Optimization of Wind Turbine Operation by Use of Spinner Anemometer

A prototype spinner anemometer was developed from a standard scientific sonic anemometer with specially designed 1D sonic sensors. A model spinner anemometer was tested in wind tunnel with two sensor head configurations. The tests showed that the sonic sensors responded with a high influence factor on yaw errors, and that the sensors responded with sinusoidal behaviour to rotation of the spinner. The tests also revealed a significant "sensor head flow distortion effect" from the classic sensor heads. A full CFD analysis of the model spinner anemometer was made. The results showed that the calculations were almost insensitive to rotation and to wind speeds. For all flow angles up to 60º the azimuth variation was a pure sinus. The shape of the responses was found to be described with a simple function that over one revolution decreases the average value with a cosine to the flow angle and increases the amplitude with a sine to the flow angle. The relation can be used in a conversion algorithm for the spinner anemometer. Field measurements were made with the model spinner anemometer.

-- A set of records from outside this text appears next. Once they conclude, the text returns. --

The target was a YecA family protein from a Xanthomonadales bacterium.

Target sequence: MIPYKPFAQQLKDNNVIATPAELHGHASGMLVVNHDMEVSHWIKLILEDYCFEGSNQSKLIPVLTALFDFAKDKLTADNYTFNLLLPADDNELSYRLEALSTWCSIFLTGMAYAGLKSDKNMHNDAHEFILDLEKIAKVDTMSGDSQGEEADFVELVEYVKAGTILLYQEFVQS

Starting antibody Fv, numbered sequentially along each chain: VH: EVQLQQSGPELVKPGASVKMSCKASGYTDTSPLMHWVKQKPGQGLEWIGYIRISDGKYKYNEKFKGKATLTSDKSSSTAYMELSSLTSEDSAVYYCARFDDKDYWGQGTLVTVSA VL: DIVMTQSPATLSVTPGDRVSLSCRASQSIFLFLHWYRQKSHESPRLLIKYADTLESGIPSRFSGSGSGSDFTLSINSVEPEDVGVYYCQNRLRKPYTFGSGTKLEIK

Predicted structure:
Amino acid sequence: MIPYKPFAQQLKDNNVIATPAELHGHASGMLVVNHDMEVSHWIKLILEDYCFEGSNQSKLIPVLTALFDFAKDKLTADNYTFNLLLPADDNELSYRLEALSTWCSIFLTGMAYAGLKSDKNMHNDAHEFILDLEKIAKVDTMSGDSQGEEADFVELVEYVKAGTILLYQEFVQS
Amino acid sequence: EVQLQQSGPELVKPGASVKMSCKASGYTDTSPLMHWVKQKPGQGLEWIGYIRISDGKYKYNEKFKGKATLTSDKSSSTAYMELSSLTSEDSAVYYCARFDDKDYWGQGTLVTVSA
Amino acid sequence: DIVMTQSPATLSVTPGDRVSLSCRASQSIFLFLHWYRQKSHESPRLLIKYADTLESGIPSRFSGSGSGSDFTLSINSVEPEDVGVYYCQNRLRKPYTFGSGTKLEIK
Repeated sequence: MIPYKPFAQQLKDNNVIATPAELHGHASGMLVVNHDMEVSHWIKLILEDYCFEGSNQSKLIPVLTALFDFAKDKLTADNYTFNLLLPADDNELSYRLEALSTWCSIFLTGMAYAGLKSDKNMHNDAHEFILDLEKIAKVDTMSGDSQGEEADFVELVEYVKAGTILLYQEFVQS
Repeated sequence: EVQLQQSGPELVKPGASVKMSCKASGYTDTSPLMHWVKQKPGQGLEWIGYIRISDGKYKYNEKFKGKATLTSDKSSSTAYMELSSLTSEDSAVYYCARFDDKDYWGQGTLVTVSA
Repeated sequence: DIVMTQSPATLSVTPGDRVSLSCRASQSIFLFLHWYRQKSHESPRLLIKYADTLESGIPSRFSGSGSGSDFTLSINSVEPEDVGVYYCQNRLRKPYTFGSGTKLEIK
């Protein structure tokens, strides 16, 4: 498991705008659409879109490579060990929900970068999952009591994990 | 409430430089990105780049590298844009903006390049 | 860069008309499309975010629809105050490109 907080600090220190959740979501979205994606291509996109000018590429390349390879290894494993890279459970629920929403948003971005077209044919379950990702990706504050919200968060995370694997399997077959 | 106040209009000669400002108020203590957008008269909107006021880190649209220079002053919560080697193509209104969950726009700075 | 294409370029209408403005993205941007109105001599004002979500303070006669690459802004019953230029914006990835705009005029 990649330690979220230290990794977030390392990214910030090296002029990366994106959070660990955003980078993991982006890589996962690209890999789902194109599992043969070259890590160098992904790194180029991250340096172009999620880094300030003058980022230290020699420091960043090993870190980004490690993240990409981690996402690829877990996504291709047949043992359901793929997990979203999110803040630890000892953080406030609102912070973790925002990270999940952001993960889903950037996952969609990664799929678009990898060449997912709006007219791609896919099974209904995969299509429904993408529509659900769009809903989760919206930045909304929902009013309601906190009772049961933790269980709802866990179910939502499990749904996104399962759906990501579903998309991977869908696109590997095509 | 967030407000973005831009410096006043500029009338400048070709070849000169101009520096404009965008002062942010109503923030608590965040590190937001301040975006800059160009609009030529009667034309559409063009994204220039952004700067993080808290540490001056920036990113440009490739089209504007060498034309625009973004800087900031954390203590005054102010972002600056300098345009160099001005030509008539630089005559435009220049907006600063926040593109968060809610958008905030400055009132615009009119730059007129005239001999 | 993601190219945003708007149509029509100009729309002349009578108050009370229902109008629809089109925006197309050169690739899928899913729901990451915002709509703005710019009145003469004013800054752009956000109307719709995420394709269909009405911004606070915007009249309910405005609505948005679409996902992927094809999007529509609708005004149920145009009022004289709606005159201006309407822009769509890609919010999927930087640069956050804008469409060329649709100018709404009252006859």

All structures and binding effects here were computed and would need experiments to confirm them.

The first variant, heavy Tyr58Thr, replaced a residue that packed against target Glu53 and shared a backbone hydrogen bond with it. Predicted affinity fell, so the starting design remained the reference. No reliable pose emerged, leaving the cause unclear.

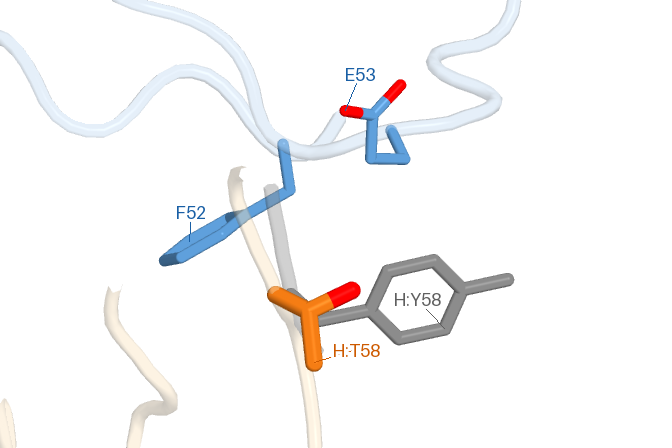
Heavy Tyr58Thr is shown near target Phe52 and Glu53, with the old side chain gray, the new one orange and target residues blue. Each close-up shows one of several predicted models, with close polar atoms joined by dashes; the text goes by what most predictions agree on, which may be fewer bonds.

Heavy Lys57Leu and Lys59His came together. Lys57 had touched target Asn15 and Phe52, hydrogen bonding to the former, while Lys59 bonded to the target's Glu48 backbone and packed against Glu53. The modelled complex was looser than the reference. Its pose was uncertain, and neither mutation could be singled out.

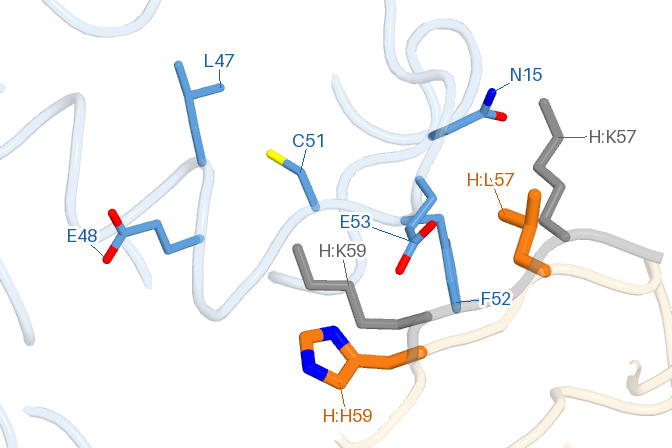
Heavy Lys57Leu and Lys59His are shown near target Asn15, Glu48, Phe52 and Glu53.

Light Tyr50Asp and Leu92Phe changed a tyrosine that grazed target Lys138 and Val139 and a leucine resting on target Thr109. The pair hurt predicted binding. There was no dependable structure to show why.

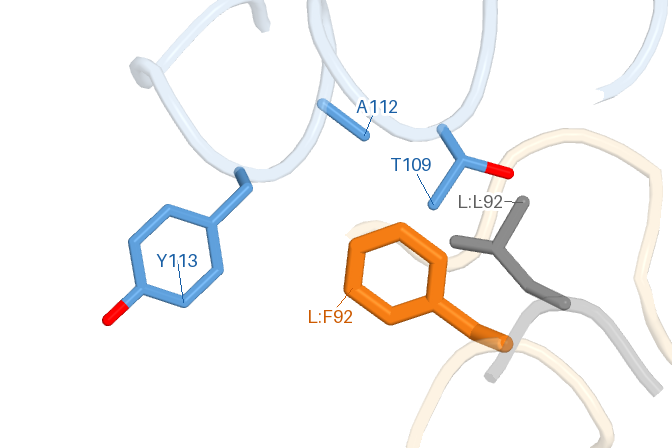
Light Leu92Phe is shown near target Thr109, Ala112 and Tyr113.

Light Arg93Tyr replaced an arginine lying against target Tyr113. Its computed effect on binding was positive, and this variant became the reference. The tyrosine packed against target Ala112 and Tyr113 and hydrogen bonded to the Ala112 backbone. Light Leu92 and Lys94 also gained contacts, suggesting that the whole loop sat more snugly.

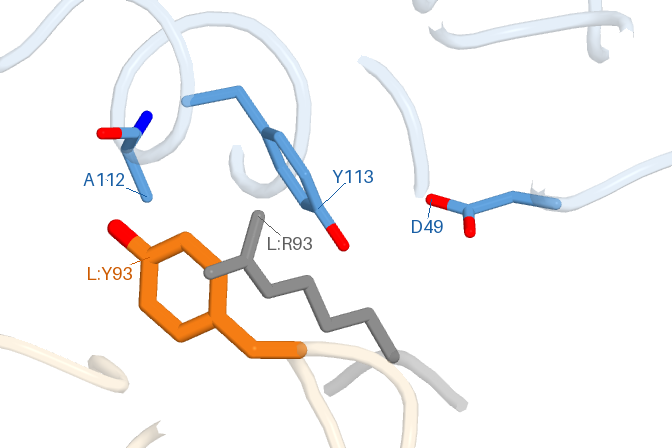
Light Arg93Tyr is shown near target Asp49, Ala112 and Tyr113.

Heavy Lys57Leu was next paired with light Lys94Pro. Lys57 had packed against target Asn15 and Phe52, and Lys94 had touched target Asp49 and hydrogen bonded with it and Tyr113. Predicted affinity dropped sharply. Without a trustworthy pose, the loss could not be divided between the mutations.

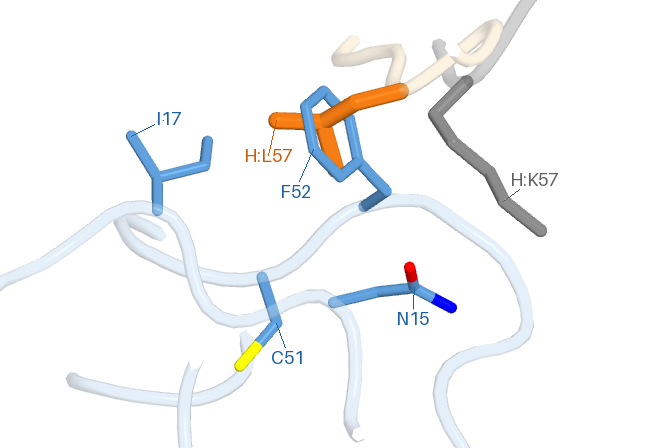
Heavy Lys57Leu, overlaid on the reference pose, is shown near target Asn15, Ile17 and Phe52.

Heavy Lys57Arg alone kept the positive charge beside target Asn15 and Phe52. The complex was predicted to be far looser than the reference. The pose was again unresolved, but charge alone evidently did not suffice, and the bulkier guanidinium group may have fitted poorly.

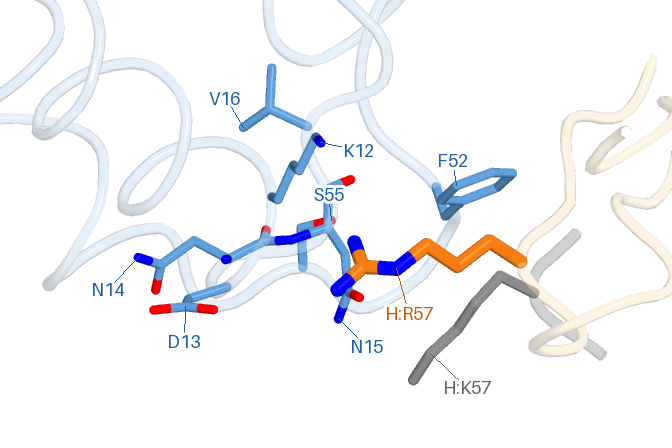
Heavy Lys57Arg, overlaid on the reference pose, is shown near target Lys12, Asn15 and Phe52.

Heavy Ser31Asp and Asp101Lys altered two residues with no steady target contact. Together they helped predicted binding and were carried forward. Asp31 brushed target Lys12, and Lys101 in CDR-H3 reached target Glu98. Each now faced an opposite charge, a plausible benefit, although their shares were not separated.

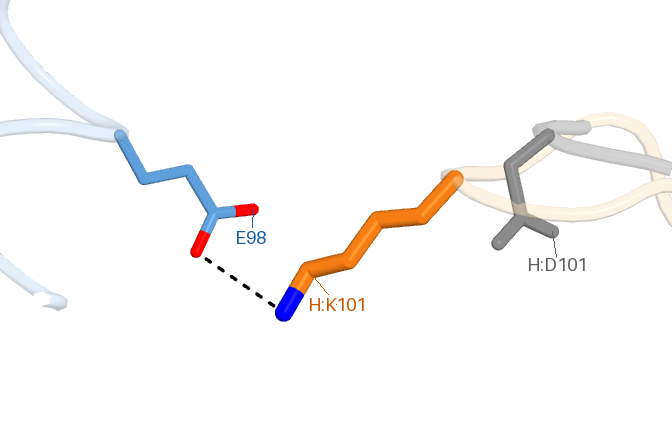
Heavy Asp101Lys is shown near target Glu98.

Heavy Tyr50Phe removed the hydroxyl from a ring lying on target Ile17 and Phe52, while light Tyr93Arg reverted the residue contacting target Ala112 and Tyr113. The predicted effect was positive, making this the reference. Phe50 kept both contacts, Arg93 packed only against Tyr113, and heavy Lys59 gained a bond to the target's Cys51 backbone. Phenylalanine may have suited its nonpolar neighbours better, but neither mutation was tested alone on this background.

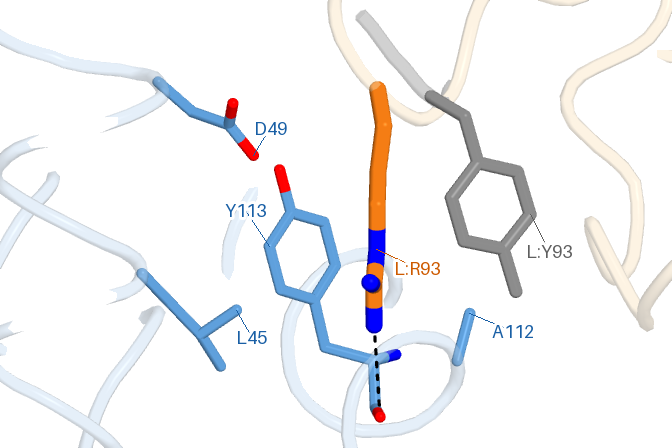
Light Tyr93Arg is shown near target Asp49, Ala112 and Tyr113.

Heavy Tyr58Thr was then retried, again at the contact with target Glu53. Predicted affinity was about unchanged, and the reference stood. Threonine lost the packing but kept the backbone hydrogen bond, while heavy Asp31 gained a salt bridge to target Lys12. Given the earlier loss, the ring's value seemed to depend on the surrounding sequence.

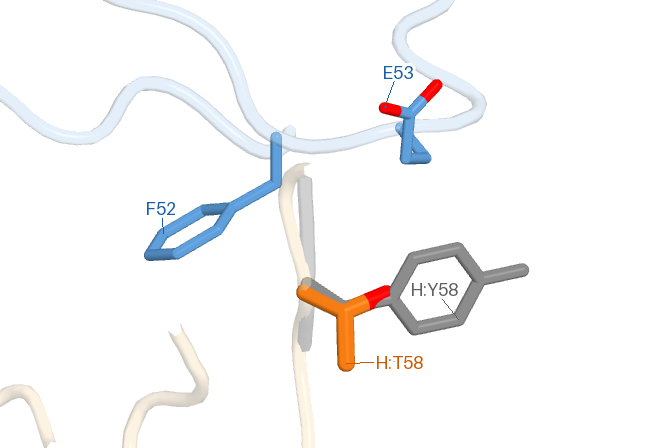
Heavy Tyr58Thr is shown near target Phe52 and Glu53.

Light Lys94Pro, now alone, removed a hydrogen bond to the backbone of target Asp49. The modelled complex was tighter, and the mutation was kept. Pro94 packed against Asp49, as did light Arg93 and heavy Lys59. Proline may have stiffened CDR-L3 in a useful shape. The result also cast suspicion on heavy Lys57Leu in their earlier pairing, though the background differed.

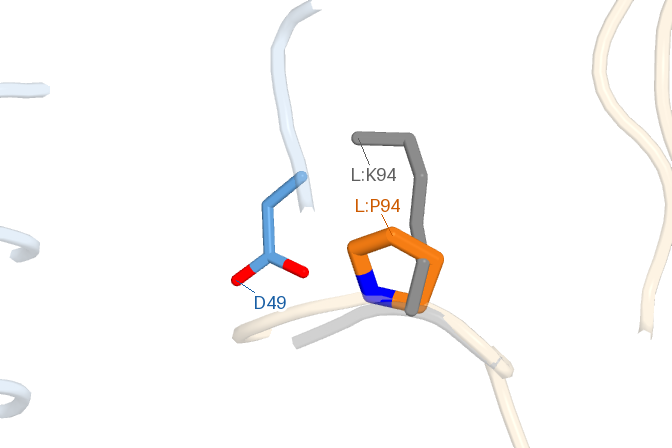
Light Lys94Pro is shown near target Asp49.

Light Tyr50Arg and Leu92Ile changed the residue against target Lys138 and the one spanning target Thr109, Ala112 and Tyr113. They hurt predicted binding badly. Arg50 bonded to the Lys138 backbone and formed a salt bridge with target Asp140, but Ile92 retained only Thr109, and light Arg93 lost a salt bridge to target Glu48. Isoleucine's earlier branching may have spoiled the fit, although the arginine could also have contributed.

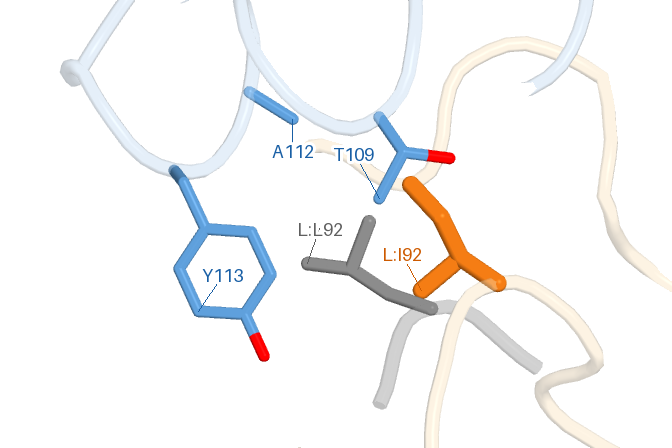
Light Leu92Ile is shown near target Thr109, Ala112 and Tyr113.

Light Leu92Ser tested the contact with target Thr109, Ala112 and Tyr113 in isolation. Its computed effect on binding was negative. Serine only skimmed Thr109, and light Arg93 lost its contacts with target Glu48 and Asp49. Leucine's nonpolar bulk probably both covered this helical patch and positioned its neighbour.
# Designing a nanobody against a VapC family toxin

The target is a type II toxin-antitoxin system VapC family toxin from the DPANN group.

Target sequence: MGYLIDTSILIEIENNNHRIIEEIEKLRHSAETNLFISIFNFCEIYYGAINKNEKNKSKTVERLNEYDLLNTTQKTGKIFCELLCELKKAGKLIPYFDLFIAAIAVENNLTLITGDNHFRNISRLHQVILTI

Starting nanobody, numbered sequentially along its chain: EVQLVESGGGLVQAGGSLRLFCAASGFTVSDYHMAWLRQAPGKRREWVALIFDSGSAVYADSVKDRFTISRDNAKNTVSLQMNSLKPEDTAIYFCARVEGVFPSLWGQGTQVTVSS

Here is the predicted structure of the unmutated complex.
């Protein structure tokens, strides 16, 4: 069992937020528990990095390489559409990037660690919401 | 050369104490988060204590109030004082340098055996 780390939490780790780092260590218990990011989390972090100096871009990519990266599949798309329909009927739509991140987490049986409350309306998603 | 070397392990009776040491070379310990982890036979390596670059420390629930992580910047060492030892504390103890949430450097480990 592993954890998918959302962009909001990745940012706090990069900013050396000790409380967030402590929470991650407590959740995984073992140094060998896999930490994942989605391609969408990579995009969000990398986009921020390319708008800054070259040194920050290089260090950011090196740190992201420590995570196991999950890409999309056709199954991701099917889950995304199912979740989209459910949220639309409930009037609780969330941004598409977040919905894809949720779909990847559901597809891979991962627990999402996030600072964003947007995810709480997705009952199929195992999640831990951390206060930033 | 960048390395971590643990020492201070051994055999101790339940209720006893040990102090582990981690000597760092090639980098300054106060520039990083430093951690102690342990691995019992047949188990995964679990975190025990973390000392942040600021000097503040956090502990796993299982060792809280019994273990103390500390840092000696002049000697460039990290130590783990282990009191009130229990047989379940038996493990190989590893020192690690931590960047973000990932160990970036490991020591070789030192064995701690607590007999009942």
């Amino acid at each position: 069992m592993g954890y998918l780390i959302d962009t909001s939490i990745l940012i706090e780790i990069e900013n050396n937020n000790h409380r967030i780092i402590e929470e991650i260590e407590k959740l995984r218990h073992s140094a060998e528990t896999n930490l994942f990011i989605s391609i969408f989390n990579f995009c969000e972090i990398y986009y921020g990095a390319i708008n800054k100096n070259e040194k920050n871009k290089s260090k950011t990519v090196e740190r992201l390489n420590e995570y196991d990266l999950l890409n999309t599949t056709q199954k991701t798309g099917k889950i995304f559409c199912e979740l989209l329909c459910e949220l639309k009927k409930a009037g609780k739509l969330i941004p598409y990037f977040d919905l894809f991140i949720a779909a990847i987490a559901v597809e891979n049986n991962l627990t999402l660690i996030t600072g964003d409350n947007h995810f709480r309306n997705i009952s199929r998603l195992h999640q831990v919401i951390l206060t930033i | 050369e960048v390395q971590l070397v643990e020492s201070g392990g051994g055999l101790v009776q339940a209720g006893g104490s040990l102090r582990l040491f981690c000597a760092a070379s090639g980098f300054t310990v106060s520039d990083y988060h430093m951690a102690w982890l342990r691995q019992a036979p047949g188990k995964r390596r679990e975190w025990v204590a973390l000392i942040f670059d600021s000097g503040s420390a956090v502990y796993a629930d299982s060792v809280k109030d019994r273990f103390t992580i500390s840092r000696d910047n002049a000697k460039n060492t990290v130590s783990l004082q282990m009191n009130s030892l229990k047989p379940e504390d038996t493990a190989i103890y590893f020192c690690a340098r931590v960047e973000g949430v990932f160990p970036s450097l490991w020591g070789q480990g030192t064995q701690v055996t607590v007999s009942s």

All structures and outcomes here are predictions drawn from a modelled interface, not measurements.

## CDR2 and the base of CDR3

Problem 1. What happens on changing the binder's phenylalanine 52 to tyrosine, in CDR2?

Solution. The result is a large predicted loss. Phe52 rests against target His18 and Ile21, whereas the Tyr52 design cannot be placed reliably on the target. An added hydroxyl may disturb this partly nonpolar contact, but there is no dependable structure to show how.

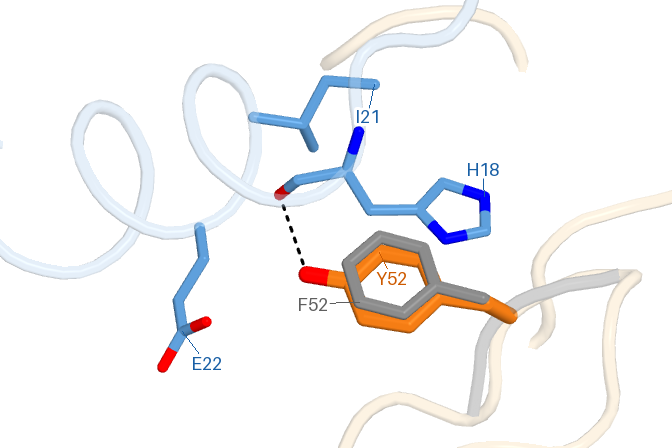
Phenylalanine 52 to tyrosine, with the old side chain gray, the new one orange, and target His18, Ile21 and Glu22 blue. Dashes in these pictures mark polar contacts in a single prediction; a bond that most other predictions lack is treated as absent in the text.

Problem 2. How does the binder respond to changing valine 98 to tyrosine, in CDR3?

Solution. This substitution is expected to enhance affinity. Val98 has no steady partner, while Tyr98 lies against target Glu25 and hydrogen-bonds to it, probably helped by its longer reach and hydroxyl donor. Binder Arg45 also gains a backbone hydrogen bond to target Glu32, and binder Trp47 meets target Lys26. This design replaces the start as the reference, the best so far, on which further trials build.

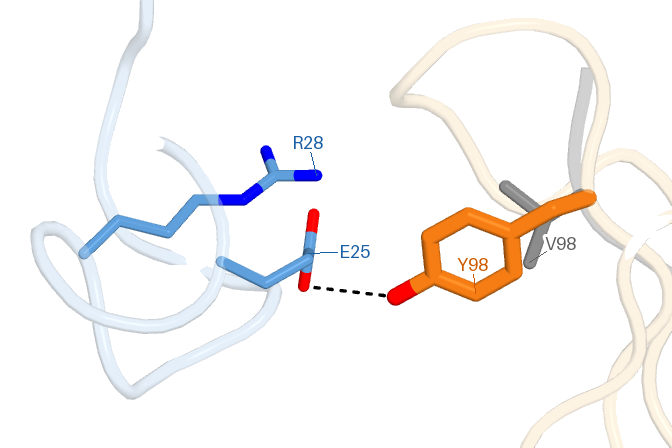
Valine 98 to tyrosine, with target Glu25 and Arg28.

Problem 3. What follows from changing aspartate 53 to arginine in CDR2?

The spinner anemometer measurements were compared to measurements from a standard 3D sonic anemometer. The results showed time traces of the two instruments that were very similar. The prototype spinner anemometer was mounted on a 3.6MW prototype wind turbine. Statistics of the yaw error showed an average of about 10°. The average flow inclination angle was about 1°. The spinner anemometer measurements were correlated with wind speed and wind direction from a free meteorology mast. The results showed that the gain factor of the yaw error was only 0.80, which indicates that the yaw error measurements were overestimated with the use of the K factors from the CFD analysis. The wind speed at the free mast ahead of the wind turbine was compared to the wind speed measured by the spinner anemometer while the wind turbine was yawing while idling or stopped. The results showed that average wind speeds compared well within about 1%. The power of the 3,6MW wind turbine was analysed for varying yaw error but though the yaw error varied with more than ±20° during the period it was not possible to verify an expected cosine squared variation of power with yaw angle. The reason is that there was not sufficient data at all relevant wind speeds at the different yaw angles.